◆ TASK DETAILS
Every line below must be reproduced exactly; no pictures are to be included.

[Source records]
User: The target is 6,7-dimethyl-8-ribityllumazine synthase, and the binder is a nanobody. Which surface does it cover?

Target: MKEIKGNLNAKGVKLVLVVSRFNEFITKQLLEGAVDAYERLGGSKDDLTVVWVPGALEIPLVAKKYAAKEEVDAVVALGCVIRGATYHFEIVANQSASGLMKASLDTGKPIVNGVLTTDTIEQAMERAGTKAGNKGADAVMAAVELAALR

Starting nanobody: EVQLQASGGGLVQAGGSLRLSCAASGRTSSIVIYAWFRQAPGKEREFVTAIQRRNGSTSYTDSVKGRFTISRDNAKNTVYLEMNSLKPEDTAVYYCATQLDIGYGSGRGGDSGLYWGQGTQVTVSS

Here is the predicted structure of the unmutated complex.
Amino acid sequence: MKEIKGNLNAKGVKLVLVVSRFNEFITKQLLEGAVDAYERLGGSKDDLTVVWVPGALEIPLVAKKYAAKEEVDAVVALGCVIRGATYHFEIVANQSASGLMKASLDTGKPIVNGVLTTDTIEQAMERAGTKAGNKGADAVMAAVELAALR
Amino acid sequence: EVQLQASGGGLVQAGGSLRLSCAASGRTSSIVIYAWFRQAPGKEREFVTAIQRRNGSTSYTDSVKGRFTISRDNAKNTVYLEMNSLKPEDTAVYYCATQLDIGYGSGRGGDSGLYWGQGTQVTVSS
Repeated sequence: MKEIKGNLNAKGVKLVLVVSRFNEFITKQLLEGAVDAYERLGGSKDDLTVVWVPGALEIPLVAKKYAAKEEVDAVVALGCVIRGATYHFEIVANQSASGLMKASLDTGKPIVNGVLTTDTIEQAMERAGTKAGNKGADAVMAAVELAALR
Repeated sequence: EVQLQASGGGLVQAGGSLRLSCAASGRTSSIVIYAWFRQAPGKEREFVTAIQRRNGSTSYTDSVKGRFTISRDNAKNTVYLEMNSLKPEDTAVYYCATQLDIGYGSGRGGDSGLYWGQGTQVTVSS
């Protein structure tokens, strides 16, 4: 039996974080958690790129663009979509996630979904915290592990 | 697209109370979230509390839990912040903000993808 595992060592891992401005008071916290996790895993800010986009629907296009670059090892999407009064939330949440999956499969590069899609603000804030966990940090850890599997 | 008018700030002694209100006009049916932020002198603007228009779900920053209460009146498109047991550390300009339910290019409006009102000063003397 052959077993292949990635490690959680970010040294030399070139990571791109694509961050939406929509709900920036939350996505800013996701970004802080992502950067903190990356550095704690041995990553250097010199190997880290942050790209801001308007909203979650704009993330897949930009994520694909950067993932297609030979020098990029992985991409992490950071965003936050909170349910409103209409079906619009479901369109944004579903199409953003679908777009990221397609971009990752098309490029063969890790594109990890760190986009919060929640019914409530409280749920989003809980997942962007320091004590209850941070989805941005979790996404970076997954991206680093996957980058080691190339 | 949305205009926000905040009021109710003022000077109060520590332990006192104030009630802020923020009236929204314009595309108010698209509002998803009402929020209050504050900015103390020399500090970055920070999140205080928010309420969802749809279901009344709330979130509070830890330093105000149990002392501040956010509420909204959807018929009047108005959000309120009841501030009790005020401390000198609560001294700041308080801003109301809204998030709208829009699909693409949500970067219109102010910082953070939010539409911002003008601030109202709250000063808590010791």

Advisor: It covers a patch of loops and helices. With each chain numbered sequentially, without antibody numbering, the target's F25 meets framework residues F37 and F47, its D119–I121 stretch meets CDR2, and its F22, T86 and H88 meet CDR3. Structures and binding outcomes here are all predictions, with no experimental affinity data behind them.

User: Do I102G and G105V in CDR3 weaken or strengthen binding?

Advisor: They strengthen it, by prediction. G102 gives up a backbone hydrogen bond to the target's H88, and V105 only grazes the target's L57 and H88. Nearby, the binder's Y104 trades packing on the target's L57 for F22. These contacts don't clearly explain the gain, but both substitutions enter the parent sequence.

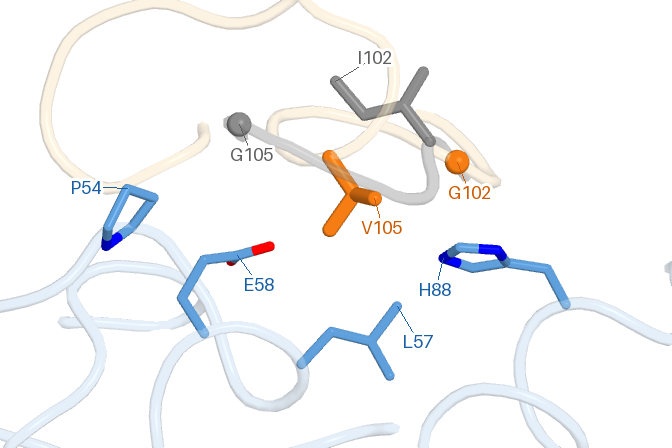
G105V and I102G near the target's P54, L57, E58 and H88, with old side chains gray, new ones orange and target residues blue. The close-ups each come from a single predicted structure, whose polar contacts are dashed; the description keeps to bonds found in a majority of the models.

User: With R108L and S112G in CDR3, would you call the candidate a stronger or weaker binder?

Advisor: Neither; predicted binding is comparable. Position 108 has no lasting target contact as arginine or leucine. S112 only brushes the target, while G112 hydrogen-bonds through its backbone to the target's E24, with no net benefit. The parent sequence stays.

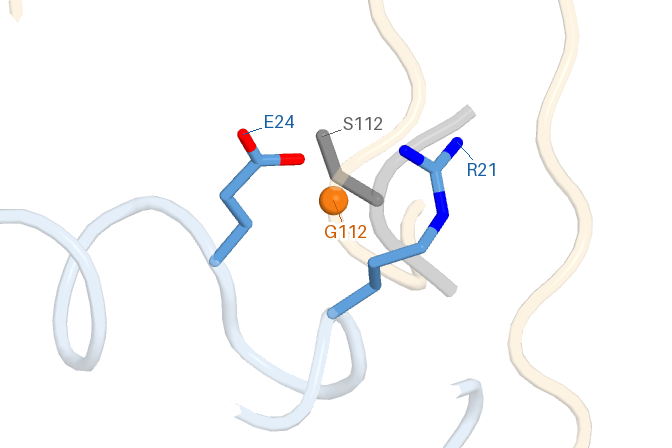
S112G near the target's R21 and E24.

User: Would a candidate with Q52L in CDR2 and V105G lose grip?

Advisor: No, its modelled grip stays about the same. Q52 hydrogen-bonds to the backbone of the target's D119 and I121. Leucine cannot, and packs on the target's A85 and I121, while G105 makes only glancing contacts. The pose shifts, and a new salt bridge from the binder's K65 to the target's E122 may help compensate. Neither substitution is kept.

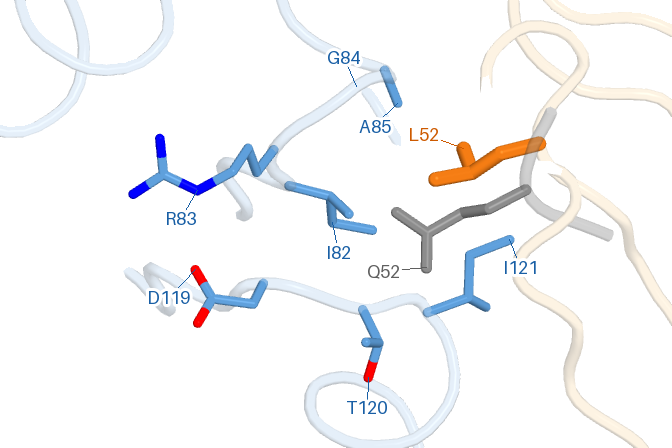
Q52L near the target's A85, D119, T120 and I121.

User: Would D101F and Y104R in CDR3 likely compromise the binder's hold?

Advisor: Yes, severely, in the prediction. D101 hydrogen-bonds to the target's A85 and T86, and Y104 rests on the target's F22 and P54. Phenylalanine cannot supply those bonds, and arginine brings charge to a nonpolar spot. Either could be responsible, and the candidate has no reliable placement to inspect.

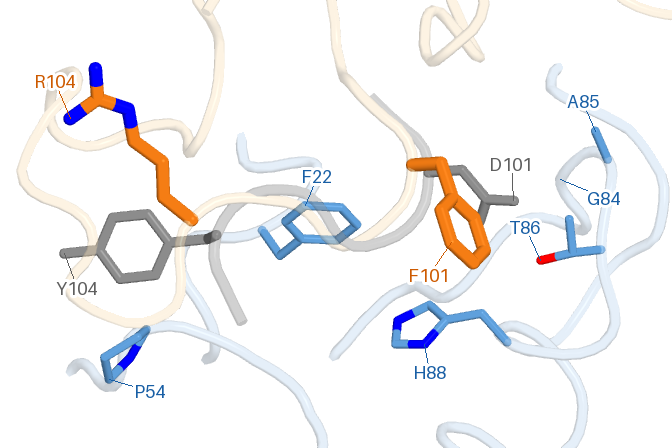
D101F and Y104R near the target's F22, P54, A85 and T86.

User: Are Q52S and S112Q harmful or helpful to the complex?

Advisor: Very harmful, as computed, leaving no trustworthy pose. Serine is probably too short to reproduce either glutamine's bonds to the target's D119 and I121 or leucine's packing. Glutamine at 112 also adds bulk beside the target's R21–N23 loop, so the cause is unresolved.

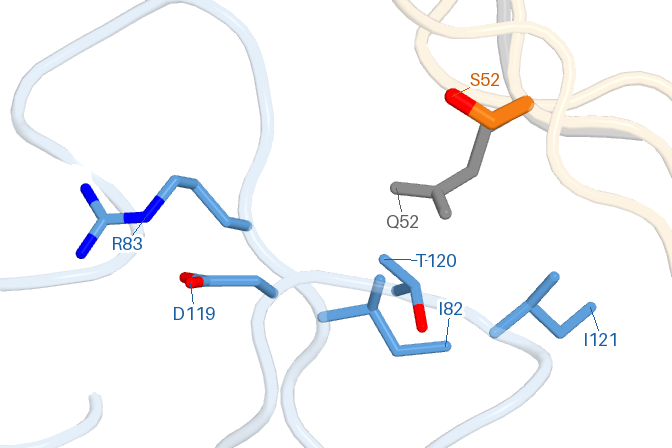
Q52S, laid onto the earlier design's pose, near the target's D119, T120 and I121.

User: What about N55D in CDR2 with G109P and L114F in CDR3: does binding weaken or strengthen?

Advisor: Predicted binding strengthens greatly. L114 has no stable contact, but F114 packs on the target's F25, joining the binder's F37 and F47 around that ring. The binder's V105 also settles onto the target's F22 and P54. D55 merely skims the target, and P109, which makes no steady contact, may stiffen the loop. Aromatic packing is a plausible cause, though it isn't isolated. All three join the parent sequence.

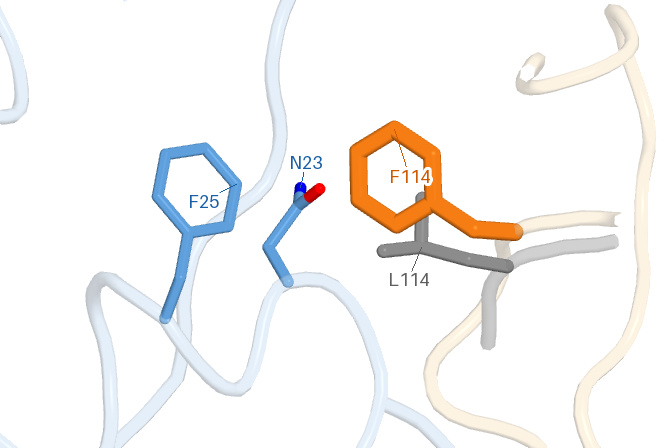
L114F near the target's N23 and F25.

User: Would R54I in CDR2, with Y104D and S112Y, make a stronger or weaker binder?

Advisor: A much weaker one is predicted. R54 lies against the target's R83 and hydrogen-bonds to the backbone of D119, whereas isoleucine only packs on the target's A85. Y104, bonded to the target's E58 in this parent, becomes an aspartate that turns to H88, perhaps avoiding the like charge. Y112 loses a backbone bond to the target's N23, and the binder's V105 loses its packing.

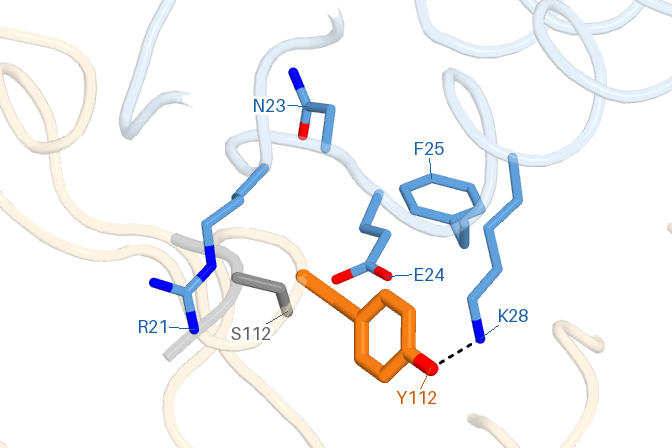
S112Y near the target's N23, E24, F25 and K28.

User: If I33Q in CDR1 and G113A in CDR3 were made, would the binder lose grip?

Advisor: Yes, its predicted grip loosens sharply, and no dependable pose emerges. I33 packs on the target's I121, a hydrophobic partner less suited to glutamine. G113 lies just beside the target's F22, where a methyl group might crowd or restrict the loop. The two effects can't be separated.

◆ TASK ANSWER
User: The target is 6,7-dimethyl-8-ribityllumazine synthase, and the binder is a nanobody. Which surface does it cover?

Target: MKEIKGNLNAKGVKLVLVVSRFNEFITKQLLEGAVDAYERLGGSKDDLTVVWVPGALEIPLVAKKYAAKEEVDAVVALGCVIRGATYHFEIVANQSASGLMKASLDTGKPIVNGVLTTDTIEQAMERAGTKAGNKGADAVMAAVELAALR

Starting nanobody: EVQLQASGGGLVQAGGSLRLSCAASGRTSSIVIYAWFRQAPGKEREFVTAIQRRNGSTSYTDSVKGRFTISRDNAKNTVYLEMNSLKPEDTAVYYCATQLDIGYGSGRGGDSGLYWGQGTQVTVSS

Here is the predicted structure of the unmutated complex.
Amino acid sequence: MKEIKGNLNAKGVKLVLVVSRFNEFITKQLLEGAVDAYERLGGSKDDLTVVWVPGALEIPLVAKKYAAKEEVDAVVALGCVIRGATYHFEIVANQSASGLMKASLDTGKPIVNGVLTTDTIEQAMERAGTKAGNKGADAVMAAVELAALR
Amino acid sequence: EVQLQASGGGLVQAGGSLRLSCAASGRTSSIVIYAWFRQAPGKEREFVTAIQRRNGSTSYTDSVKGRFTISRDNAKNTVYLEMNSLKPEDTAVYYCATQLDIGYGSGRGGDSGLYWGQGTQVTVSS
Repeated sequence: MKEIKGNLNAKGVKLVLVVSRFNEFITKQLLEGAVDAYERLGGSKDDLTVVWVPGALEIPLVAKKYAAKEEVDAVVALGCVIRGATYHFEIVANQSASGLMKASLDTGKPIVNGVLTTDTIEQAMERAGTKAGNKGADAVMAAVELAALR
Repeated sequence: EVQLQASGGGLVQAGGSLRLSCAASGRTSSIVIYAWFRQAPGKEREFVTAIQRRNGSTSYTDSVKGRFTISRDNAKNTVYLEMNSLKPEDTAVYYCATQLDIGYGSGRGGDSGLYWGQGTQVTVSS
């Protein structure tokens, strides 16, 4: 039996974080958690790129663009979509996630979904915290592990 | 697209109370979230509390839990912040903000993808 595992060592891992401005008071916290996790895993800010986009629907296009670059090892999407009064939330949440999956499969590069899609603000804030966990940090850890599997 | 008018700030002694209100006009049916932020002198603007228009779900920053209460009146498109047991550390300009339910290019409006009102000063003397 052959077993292949990635490690959680970010040294030399070139990571791109694509961050939406929509709900920036939350996505800013996701970004802080992502950067903190990356550095704690041995990553250097010199190997880290942050790209801001308007909203979650704009993330897949930009994520694909950067993932297609030979020098990029992985991409992490950071965003936050909170349910409103209409079906619009479901369109944004579903199409953003679908777009990221397609971009990752098309490029063969890790594109990890760190986009919060929640019914409530409280749920989003809980997942962007320091004590209850941070989805941005979790996404970076997954991206680093996957980058080691190339 | 949305205009926000905040009021109710003022000077109060520590332990006192104030009630802020923020009236929204314009595309108010698209509002998803009402929020209050504050900015103390020399500090970055920070999140205080928010309420969802749809279901009344709330979130509070830890330093105000149990002392501040956010509420909204959807018929009047108005959000309120009841501030009790005020401390000198609560001294700041308080801003109301809204998030709208829009699909693409949500970067219109102010910082953070939010539409911002003008601030109202709250000063808590010791």

Advisor: It covers a patch of loops and helices. With each chain numbered sequentially, without antibody numbering, the target's F25 meets framework residues F37 and F47, its D119–I121 stretch meets CDR2, and its F22, T86 and H88 meet CDR3. Structures and binding outcomes here are all predictions, with no experimental affinity data behind them.

User: Do I102G and G105V in CDR3 weaken or strengthen binding?

Advisor: They strengthen it, by prediction. G102 gives up a backbone hydrogen bond to the target's H88, and V105 only grazes the target's L57 and H88. Nearby, the binder's Y104 trades packing on the target's L57 for F22. These contacts don't clearly explain the gain, but both substitutions enter the parent sequence.

G105V and I102G near the target's P54, L57, E58 and H88, with old side chains gray, new ones orange and target residues blue. The close-ups each come from a single predicted structure, whose polar contacts are dashed; the description keeps to bonds found in a majority of the models.

User: With R108L and S112G in CDR3, would you call the candidate a stronger or weaker binder?

Advisor: Neither; predicted binding is comparable. Position 108 has no lasting target contact as arginine or leucine. S112 only brushes the target, while G112 hydrogen-bonds through its backbone to the target's E24, with no net benefit. The parent sequence stays.

S112G near the target's R21 and E24.

User: Would a candidate with Q52L in CDR2 and V105G lose grip?

Advisor: No, its modelled grip stays about the same. Q52 hydrogen-bonds to the backbone of the target's D119 and I121. Leucine cannot, and packs on the target's A85 and I121, while G105 makes only glancing contacts. The pose shifts, and a new salt bridge from the binder's K65 to the target's E122 may help compensate. Neither substitution is kept.

Q52L near the target's A85, D119, T120 and I121.

User: Would D101F and Y104R in CDR3 likely compromise the binder's hold?

Advisor: Yes, severely, in the prediction. D101 hydrogen-bonds to the target's A85 and T86, and Y104 rests on the target's F22 and P54. Phenylalanine cannot supply those bonds, and arginine brings charge to a nonpolar spot. Either could be responsible, and the candidate has no reliable placement to inspect.

D101F and Y104R near the target's F22, P54, A85 and T86.

User: Are Q52S and S112Q harmful or helpful to the complex?

Advisor: Very harmful, as computed, leaving no trustworthy pose. Serine is probably too short to reproduce either glutamine's bonds to the target's D119 and I121 or leucine's packing. Glutamine at 112 also adds bulk beside the target's R21–N23 loop, so the cause is unresolved.

Q52S, laid onto the earlier design's pose, near the target's D119, T120 and I121.

User: What about N55D in CDR2 with G109P and L114F in CDR3: does binding weaken or strengthen?

Advisor: Predicted binding strengthens greatly. L114 has no stable contact, but F114 packs on the target's F25, joining the binder's F37 and F47 around that ring. The binder's V105 also settles onto the target's F22 and P54. D55 merely skims the target, and P109, which makes no steady contact, may stiffen the loop. Aromatic packing is a plausible cause, though it isn't isolated. All three join the parent sequence.

L114F near the target's N23 and F25.

User: Would R54I in CDR2, with Y104D and S112Y, make a stronger or weaker binder?

Advisor: A much weaker one is predicted. R54 lies against the target's R83 and hydrogen-bonds to the backbone of D119, whereas isoleucine only packs on the target's A85. Y104, bonded to the target's E58 in this parent, becomes an aspartate that turns to H88, perhaps avoiding the like charge. Y112 loses a backbone bond to the target's N23, and the binder's V105 loses its packing.

S112Y near the target's N23, E24, F25 and K28.

User: If I33Q in CDR1 and G113A in CDR3 were made, would the binder lose grip?

Advisor: Yes, its predicted grip loosens sharply, and no dependable pose emerges. I33 packs on the target's I121, a hydrophobic partner less suited to glutamine. G113 lies just beside the target's F22, where a methyl group might crowd or restrict the loop. The two effects can't be separated.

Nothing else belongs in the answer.